==== Input ====
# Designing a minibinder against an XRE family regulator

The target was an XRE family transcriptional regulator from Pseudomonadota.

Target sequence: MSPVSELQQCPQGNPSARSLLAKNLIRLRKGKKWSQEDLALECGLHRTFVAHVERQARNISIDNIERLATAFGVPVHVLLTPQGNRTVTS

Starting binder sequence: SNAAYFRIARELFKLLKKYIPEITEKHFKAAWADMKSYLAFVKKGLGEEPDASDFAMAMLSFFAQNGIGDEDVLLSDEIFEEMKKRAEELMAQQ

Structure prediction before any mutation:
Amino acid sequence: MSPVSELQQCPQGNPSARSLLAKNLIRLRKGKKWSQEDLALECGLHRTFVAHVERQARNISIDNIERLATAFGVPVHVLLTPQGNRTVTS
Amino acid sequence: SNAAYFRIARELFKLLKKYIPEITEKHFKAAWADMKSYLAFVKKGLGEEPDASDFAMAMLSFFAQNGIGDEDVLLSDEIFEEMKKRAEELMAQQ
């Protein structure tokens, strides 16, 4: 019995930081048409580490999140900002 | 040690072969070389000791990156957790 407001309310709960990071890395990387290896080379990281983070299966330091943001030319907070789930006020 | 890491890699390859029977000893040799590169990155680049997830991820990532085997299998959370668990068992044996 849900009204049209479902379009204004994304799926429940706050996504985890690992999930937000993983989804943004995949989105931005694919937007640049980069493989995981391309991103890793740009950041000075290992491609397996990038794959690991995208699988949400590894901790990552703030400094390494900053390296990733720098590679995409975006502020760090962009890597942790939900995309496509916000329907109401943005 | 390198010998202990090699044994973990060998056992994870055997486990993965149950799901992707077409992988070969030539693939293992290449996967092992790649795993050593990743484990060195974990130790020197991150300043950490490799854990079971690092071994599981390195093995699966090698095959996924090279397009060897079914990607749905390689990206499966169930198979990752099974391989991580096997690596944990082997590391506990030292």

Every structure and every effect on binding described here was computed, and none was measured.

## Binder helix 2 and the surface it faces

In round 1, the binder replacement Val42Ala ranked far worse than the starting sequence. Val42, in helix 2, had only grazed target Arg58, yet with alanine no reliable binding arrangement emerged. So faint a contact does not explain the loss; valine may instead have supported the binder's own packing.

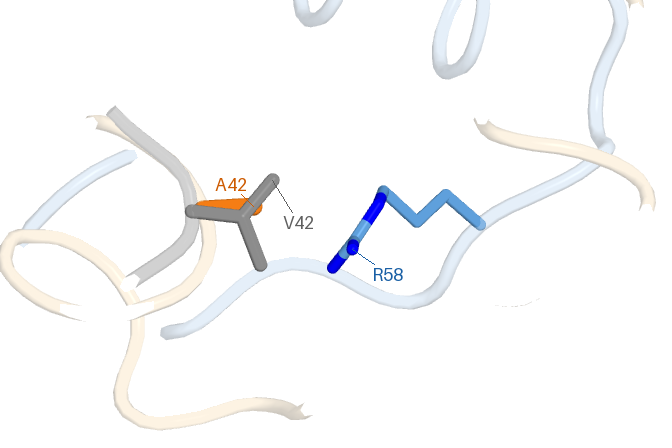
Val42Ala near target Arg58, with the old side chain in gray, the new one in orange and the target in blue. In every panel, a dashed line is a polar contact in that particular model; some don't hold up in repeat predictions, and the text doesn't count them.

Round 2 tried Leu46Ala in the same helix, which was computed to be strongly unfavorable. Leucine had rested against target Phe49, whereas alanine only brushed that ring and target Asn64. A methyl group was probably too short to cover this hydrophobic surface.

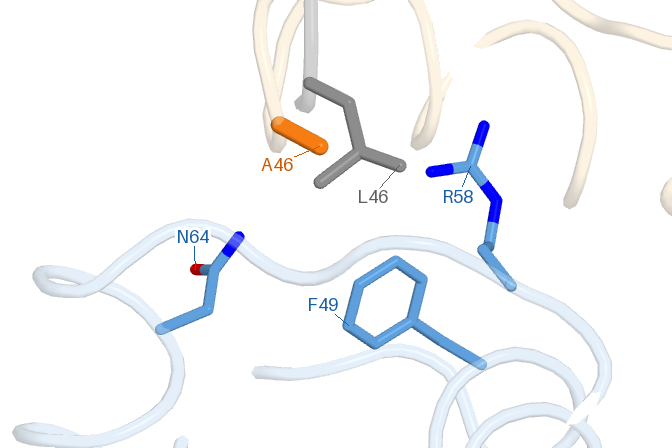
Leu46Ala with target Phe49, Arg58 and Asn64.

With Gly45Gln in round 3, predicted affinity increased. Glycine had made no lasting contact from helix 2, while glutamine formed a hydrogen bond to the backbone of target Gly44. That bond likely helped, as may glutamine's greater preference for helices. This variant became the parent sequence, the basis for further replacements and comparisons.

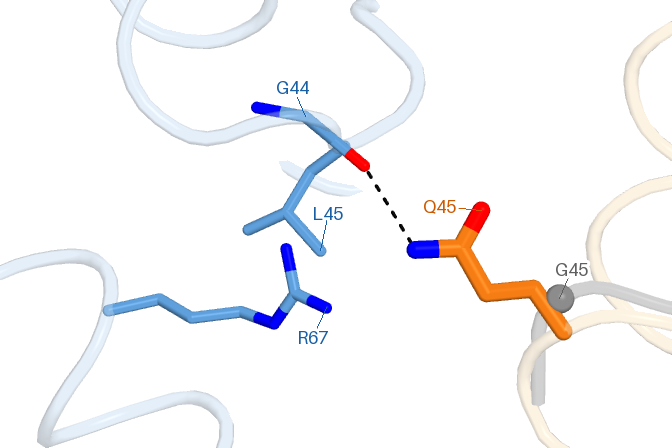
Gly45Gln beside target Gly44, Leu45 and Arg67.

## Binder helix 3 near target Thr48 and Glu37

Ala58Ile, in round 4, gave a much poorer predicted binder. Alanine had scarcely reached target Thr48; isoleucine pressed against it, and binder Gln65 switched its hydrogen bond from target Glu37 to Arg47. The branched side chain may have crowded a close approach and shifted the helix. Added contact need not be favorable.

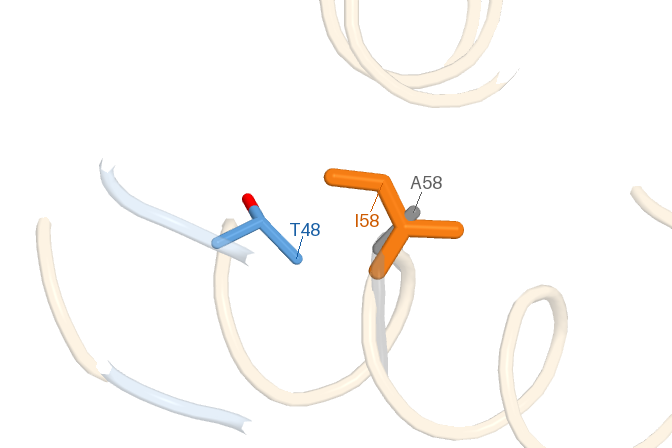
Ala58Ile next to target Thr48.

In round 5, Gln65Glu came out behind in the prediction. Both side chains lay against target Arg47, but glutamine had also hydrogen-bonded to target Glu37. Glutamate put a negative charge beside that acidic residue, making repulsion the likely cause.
====
**Exercise prompt**: The lines above that hold the word "regulator" should be found and copied out.

**Written reply**:
# Designing a minibinder against an XRE family regulator
The target was an XRE family transcriptional regulator from Pseudomonadota.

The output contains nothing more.